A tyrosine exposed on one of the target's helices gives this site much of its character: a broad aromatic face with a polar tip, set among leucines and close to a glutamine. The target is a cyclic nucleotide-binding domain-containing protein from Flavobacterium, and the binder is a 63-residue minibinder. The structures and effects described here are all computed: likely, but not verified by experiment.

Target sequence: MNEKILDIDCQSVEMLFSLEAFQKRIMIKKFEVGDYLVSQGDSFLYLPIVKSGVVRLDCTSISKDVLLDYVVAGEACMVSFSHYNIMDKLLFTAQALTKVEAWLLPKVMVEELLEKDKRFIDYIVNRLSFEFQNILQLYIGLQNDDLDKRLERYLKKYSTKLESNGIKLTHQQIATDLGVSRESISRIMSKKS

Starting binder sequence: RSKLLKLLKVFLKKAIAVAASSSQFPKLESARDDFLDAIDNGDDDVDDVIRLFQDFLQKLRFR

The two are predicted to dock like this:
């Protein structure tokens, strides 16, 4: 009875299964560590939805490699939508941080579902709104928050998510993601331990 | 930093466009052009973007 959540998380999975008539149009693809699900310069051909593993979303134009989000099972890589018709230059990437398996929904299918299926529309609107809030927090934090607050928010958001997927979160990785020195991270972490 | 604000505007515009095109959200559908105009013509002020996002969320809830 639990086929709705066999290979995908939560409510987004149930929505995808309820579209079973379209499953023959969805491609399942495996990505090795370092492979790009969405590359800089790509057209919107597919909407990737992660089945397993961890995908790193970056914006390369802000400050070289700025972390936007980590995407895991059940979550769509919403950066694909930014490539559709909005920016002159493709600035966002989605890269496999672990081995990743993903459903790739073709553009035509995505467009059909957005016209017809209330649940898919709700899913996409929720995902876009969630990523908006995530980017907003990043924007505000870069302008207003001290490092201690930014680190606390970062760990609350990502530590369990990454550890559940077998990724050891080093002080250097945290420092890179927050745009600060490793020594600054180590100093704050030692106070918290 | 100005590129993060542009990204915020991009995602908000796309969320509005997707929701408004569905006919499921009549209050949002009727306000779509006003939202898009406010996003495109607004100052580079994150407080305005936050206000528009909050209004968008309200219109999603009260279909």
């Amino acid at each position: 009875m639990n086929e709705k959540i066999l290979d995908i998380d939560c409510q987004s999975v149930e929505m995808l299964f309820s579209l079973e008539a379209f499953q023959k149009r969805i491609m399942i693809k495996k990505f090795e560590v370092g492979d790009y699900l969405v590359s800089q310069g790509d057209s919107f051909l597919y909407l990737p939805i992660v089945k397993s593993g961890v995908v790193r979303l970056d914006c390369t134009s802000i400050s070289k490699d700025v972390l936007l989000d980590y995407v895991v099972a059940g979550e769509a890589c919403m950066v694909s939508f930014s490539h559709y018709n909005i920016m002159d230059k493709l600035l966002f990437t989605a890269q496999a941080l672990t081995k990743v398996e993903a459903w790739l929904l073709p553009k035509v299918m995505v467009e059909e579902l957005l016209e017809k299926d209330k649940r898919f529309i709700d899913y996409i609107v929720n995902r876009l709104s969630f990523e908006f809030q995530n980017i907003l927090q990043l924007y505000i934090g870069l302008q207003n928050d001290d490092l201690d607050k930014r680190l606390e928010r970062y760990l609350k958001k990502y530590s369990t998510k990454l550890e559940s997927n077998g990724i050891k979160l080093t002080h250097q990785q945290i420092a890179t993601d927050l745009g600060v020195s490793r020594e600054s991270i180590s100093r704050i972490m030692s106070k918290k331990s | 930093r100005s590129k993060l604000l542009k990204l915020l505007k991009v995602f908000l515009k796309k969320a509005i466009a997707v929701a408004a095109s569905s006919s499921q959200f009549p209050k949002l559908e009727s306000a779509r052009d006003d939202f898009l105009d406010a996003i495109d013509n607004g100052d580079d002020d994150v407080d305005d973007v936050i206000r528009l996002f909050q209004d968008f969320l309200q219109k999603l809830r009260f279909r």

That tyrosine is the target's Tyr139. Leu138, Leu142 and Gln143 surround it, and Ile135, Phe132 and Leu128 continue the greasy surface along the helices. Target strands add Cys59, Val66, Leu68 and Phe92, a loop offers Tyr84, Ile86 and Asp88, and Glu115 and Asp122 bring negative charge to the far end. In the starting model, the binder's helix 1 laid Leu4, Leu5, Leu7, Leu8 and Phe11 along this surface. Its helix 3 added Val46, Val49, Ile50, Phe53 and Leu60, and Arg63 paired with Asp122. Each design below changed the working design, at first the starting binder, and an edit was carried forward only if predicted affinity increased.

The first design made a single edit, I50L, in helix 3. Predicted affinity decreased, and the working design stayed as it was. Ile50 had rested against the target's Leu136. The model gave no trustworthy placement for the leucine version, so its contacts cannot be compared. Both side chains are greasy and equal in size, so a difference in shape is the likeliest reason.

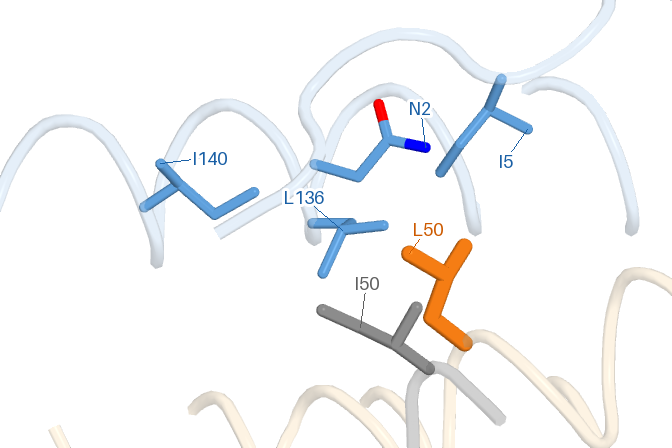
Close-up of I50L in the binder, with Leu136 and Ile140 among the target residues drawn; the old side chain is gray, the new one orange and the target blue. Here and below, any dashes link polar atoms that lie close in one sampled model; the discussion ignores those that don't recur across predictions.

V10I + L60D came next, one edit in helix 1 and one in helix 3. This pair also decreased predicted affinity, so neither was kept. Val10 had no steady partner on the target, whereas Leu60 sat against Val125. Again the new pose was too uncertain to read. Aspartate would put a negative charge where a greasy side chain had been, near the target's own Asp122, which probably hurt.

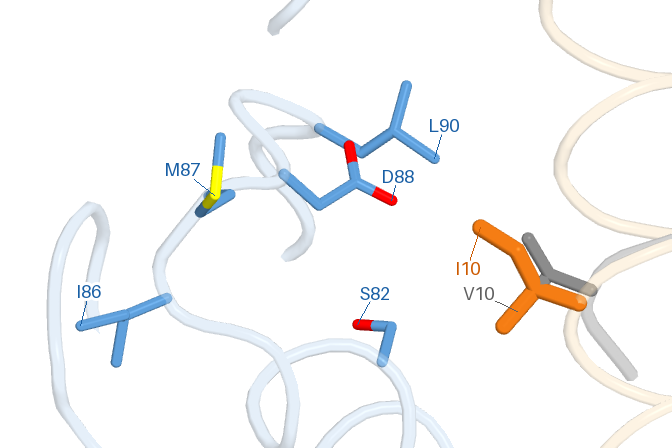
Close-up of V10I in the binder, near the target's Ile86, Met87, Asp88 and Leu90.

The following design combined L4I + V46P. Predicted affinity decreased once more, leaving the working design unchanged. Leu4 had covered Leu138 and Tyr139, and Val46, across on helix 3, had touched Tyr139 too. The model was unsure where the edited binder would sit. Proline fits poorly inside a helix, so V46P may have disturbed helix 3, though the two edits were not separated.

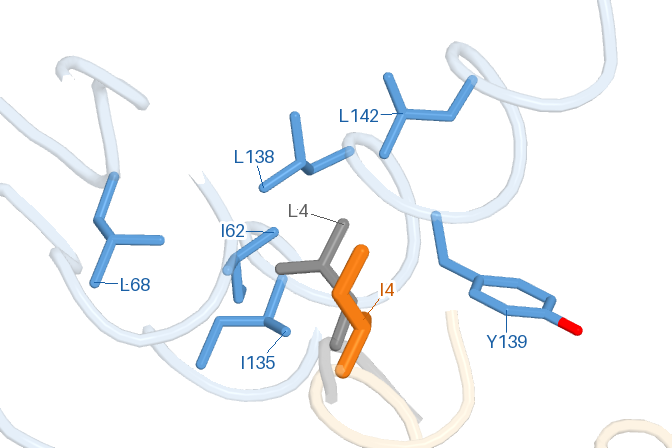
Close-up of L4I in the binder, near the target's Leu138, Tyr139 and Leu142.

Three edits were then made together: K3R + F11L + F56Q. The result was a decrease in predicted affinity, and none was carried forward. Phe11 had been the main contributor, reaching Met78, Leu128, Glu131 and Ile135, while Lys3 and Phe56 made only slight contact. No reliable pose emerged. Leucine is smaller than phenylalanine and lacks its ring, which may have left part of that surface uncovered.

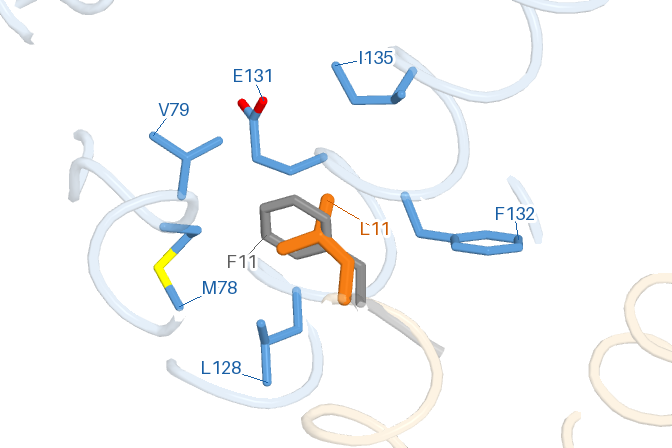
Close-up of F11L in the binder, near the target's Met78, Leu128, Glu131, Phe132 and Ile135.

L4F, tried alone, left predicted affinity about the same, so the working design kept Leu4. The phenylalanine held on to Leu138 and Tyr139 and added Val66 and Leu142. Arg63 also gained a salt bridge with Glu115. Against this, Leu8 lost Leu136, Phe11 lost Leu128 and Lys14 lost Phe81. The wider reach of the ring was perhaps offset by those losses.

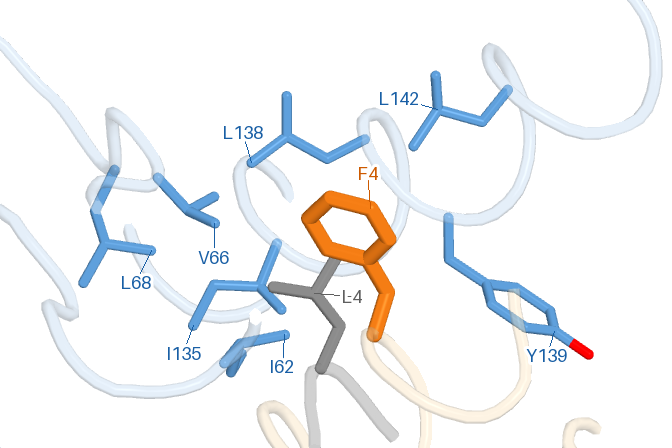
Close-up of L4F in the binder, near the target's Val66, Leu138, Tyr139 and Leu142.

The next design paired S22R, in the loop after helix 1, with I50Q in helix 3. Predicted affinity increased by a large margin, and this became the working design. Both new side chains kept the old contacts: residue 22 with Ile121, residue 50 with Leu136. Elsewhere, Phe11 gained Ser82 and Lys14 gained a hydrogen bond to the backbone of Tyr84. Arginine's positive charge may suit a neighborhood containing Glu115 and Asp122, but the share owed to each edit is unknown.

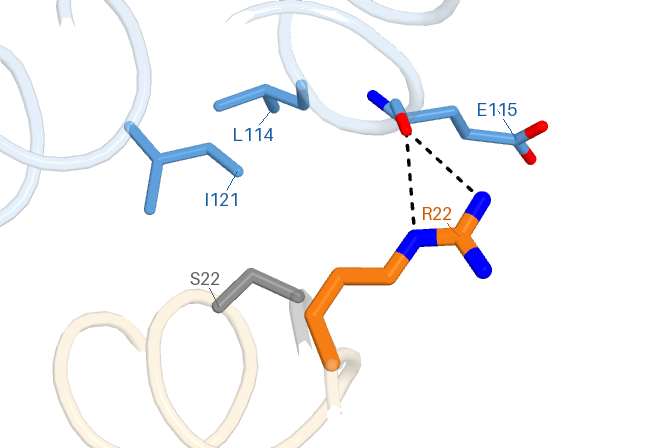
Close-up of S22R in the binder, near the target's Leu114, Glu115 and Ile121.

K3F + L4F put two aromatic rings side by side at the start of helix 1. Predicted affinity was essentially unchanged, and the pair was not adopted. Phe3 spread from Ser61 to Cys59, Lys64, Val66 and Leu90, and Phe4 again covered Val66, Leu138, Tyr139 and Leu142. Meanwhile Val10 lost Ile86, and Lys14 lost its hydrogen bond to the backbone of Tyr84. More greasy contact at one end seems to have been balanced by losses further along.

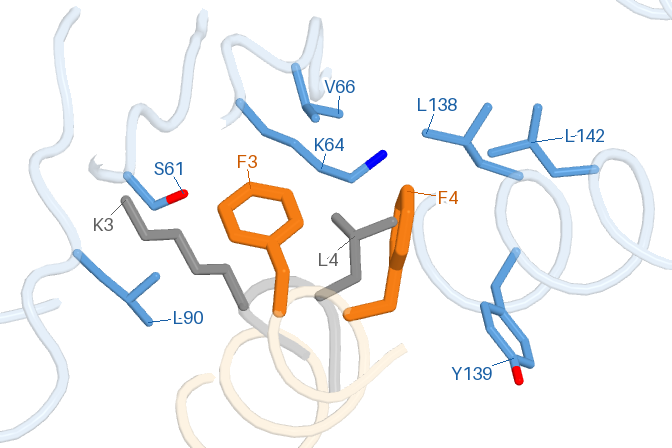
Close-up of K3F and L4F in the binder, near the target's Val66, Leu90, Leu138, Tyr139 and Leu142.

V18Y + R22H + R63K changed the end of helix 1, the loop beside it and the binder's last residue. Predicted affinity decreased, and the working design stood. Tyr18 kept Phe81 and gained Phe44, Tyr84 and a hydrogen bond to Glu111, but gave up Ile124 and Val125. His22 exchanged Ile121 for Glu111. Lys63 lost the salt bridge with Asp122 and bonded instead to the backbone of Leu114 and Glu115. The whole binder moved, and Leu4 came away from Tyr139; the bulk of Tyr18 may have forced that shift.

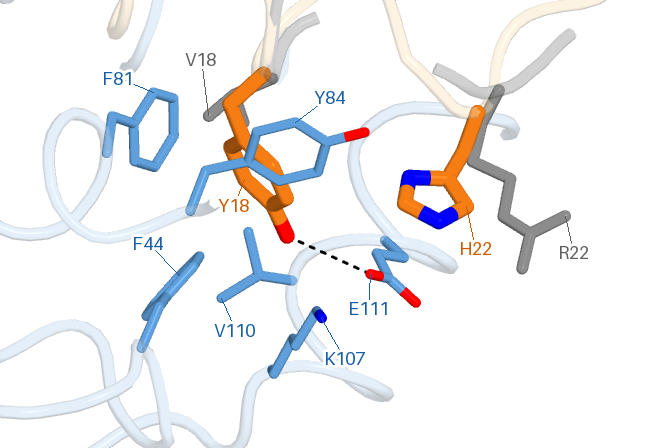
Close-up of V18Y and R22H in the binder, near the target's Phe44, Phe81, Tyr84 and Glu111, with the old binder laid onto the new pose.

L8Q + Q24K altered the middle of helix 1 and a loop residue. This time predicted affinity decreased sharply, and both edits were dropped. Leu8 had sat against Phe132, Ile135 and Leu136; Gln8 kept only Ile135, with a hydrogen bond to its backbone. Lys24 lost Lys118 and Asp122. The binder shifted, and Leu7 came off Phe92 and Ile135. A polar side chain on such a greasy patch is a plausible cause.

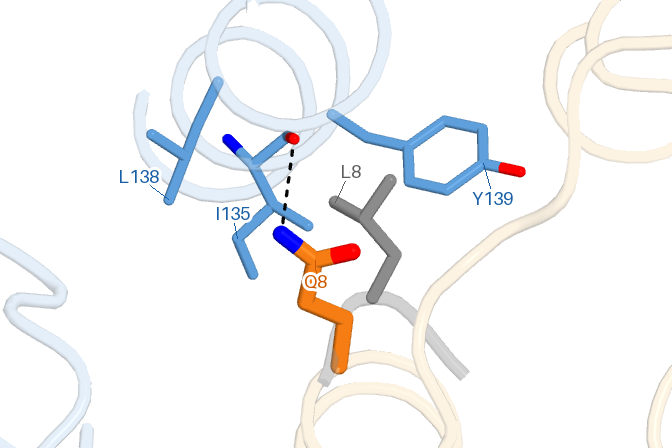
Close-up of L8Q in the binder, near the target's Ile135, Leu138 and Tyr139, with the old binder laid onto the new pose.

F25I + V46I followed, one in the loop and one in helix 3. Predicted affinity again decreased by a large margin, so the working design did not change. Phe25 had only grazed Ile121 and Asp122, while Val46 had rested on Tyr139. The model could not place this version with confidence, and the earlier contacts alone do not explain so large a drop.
_ _ _ _ _ _ _
Task description: Pick out the lines above that hold the string "tyrosine" and show them.

Result below:
A tyrosine exposed on one of the target's helices gives this site much of its character: a broad aromatic face with a polar tip, set among leucines and close to a glutamine. The target is a cyclic nucleotide-binding domain-containing protein from Flavobacterium, and the binder is a 63-residue minibinder. The structures and effects described here are all computed: likely, but not verified by experiment.
That tyrosine is the target's Tyr139. Leu138, Leu142 and Gln143 surround it, and Ile135, Phe132 and Leu128 continue the greasy surface along the helices. Target strands add Cys59, Val66, Leu68 and Phe92, a loop offers Tyr84, Ile86 and Asp88, and Glu115 and Asp122 bring negative charge to the far end. In the starting model, the binder's helix 1 laid Leu4, Leu5, Leu7, Leu8 and Phe11 along this surface. Its helix 3 added Val46, Val49, Ile50, Phe53 and Leu60, and Arg63 paired with Asp122. Each design below changed the working design, at first the starting binder, and an edit was carried forward only if predicted affinity increased.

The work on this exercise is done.